Age-related macular degeneration (AMD) is the principal cause of severe, irreversible vision loss and legal blindness in most Western countries, including Europe [1], North America [2–4], Australia [5, 6] and parts of Asia [7]. It has three manifestations, an early stage (early AMD), characterized by the appearance of large (soft) drusen or retinal pigmentary changes (either hyperpigmentation or hypopigmentation), and two alternate late stages, neovascular AMD (NV-AMD), characterized by the growth of choroidal new vessels beneath the neurosensory retina or retinal pigment epithelium (RPE), and geographic atrophy (GA), in which progressive loss of RPE becomes evident [8].

NV-AMD results in a considerable economic burden, estimated in Australia to cost approximately $5 billion

annually [9], an economic cost which is expected to rise with population ageing, and is now the focus for anti-VEGF (vascular endothelial growth factor) therapy.

Documented NV-AMD risk factors include increasing age, genetic and environmental factors. Considerable advances have occurred in the elucidation of key gene variants, including single nucleotide polymorphisms (SNPs) at complement factor H (CFH) and at the ARMS2 site, the LOC/HTRA complex [10, 11]. To date, over ten risk or protective SNPs have been identified that influence the development of NV-AMD [12]. Although it has been speculated that NV-AMD gene variants could influence the response to antiVEGF therapy, but to date data are conflicting, with some studies showing an influence [13–15], and others not confirming this. Among environmental factors, cigarette smoking is the most well established. Smoking increases the risk of NV-AMD (by around threefold) in all races so far examined, and also appears to induce its development at an earlier age.
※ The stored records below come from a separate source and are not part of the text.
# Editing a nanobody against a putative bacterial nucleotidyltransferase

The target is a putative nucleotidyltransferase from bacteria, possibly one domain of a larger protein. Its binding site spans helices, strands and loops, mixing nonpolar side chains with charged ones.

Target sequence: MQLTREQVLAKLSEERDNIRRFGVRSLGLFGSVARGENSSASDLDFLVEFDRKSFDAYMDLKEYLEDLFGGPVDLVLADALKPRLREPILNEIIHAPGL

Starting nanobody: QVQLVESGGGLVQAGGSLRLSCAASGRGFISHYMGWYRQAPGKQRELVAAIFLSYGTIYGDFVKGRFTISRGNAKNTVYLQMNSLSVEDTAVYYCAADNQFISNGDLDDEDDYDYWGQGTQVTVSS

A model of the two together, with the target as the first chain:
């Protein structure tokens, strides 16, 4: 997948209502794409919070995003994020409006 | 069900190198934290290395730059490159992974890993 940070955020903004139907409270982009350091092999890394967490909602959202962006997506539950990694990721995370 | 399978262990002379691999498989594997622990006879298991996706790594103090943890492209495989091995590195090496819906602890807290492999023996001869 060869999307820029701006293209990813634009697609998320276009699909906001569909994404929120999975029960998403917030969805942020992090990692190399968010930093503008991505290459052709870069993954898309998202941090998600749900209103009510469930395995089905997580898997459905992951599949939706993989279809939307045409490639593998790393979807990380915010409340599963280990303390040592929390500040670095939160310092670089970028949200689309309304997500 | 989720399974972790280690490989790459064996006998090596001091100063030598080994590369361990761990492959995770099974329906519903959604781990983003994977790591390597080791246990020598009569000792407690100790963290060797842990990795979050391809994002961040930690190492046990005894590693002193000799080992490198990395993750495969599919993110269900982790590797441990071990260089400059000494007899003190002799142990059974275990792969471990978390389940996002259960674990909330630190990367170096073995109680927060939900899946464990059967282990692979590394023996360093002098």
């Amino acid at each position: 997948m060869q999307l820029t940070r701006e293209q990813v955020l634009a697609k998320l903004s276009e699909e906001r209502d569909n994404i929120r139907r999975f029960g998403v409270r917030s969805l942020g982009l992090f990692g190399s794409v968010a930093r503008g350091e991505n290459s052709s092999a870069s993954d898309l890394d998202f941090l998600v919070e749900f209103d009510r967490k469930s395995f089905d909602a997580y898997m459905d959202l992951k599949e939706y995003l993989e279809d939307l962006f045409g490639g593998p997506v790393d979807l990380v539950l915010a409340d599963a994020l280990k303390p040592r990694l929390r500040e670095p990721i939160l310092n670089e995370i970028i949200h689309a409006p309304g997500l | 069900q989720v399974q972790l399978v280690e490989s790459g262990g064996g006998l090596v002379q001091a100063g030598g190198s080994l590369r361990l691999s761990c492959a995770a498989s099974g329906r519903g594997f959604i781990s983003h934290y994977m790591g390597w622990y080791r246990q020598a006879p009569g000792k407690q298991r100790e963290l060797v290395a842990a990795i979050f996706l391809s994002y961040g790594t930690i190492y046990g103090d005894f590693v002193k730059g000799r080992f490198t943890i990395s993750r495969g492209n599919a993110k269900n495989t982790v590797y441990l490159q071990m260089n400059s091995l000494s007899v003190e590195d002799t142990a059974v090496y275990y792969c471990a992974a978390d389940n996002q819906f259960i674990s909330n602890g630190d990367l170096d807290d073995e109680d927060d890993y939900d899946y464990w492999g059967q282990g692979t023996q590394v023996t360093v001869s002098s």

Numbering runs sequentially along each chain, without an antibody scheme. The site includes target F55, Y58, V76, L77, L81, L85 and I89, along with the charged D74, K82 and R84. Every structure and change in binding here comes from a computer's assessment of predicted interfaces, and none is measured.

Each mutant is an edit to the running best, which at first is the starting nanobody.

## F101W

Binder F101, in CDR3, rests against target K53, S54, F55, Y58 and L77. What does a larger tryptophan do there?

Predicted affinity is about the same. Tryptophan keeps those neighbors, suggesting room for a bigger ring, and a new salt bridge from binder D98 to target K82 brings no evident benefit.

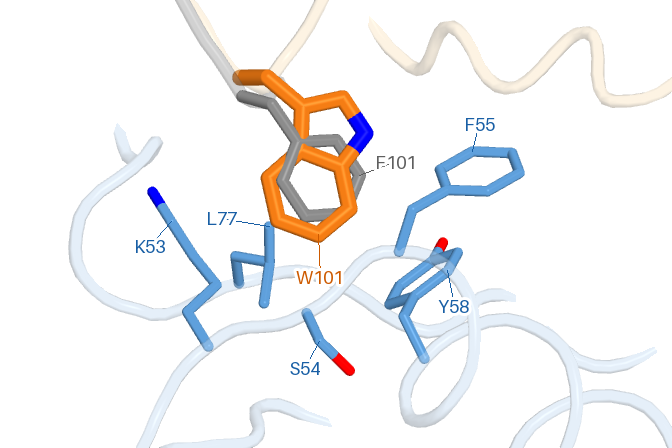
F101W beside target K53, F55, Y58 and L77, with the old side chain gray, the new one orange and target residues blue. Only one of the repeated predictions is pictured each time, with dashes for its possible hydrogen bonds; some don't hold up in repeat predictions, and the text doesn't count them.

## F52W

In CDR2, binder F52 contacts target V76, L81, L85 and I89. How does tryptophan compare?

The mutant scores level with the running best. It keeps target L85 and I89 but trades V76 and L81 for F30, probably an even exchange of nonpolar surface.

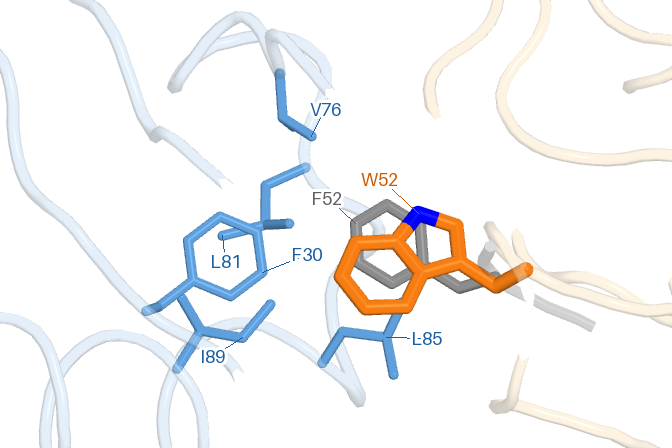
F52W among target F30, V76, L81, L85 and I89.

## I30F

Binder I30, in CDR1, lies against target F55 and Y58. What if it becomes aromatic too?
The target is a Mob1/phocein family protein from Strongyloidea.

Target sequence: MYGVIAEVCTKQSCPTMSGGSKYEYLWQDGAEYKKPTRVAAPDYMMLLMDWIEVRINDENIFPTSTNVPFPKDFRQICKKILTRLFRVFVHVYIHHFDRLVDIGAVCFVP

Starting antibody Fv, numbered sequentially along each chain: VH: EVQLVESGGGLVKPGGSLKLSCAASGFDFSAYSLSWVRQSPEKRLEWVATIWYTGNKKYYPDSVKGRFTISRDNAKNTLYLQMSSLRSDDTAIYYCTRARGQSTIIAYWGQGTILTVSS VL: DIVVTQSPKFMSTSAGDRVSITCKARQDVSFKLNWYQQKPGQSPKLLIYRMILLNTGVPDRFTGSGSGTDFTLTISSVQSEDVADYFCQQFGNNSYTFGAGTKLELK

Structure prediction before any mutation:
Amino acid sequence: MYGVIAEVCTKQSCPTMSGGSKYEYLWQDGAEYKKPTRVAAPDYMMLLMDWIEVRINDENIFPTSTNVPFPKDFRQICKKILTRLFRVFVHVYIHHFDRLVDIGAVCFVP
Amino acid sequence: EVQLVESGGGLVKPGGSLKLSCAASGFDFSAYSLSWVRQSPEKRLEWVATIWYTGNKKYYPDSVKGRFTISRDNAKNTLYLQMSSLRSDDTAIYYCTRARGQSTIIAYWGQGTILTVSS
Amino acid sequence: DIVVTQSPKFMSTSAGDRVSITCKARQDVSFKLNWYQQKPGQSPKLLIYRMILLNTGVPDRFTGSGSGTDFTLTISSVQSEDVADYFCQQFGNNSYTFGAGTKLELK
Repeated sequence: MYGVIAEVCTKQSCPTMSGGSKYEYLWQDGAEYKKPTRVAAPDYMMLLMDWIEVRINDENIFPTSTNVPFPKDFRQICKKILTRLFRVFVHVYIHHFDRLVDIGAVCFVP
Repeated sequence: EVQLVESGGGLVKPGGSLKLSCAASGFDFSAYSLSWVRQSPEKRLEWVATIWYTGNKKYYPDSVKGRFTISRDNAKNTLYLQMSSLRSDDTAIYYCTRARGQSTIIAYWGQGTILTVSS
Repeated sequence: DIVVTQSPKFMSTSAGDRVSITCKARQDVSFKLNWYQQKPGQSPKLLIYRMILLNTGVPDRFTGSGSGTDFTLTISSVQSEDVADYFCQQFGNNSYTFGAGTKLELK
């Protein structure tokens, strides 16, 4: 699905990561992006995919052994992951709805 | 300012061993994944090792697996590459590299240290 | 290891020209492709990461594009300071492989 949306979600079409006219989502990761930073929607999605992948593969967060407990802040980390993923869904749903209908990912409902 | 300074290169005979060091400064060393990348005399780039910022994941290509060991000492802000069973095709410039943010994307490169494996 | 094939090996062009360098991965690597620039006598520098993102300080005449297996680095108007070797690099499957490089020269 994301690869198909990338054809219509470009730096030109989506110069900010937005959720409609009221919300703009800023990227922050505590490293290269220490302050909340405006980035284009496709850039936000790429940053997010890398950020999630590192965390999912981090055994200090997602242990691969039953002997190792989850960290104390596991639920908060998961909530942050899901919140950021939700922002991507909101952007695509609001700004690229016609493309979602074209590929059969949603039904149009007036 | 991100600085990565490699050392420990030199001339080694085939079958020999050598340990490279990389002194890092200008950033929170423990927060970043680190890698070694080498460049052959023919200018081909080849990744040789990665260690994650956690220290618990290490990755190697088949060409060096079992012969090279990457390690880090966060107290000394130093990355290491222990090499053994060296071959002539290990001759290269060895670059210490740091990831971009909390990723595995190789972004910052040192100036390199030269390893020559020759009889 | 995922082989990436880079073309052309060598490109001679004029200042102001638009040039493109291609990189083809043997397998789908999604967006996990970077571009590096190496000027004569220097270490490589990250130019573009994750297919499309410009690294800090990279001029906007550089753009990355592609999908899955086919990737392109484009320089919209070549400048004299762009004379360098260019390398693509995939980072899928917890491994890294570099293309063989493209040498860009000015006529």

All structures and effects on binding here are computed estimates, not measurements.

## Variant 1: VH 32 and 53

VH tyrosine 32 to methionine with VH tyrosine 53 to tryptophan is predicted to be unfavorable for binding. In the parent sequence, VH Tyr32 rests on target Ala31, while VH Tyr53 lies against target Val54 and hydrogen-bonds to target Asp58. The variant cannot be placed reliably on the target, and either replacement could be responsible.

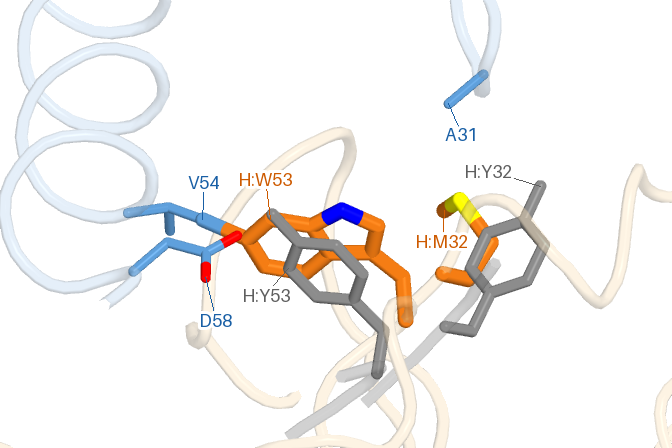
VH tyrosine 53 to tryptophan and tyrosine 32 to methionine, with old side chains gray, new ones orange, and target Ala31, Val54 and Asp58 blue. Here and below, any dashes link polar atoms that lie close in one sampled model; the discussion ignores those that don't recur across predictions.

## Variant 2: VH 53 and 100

15.1.1 Anti-VEGF Therapies for NV-AMD

Vascular endothelial growth factor-A (VEGF-A) is now the key target for various pharmacotherapies designed to inhibit choroidal neovascularization (CNV) and potentially arrest the progression of NV-AMD [16–18].

The first major phase III randomised controlled trial (RCT) of anti-VEGF therapy for NV-AMD was the VISION trial of pegaptanib sodium (Macugen®; EyeTech, New York, NY), a selective antagonist of the 165 VEGF-A isoform, which showed superior efficacy to verteporfin or sham [19], when given intravitreally at 6-weekly intervals. Although pegaptanib was then approved by the Food and Drug Administration (FDA) in December 2004, its routine use was supplanted to some extent by the substantially greater efficacy of ranibizumab. A recent open-label collaborative European study of 253 patients [20] showed somewhat better overall retention of vision (>90% of patients lost <15 letters from baseline, compared with 70% in the VISION trial [19] at 1 year).

The next major RCTs were for ranibizumab (Lucentis®; Novartis Pharma AG, Basel, Switzerland, and Genentech Inc., South San Francisco, CA, USA), which was developed as a recombinant, humanized, monoclonal antibody Fab fragment that inhibits all biologically

active VEGF-A isoforms [21]. The two largest studies to assess anti-VEGF therapy up to this time were the MARINA [22] and ANCHOR [23] phase III RCTs. They assessed monthly intravitreal ranibizumab for treatment of all types of NV-AMD. Both trials demonstrated substantial preservation of vision compared with sham intravitreal injections or intravenous photodynamic therapy with verteporfin; 94% of patients lost fewer than 15 letters (3 LogMAR lines) after 1 and 2 years, and over in one-third of patients, vision improved by at least 15 letters (3 LogMAR lines), after 1 and 2 years [22, 23]. Ranibizumab was approved by the FDA in June 2006 (as monthly 0.5 mg intravitreal injection), and has been the major anti-VEGF agent used worldwide for treatment of NV-AMD in the period since.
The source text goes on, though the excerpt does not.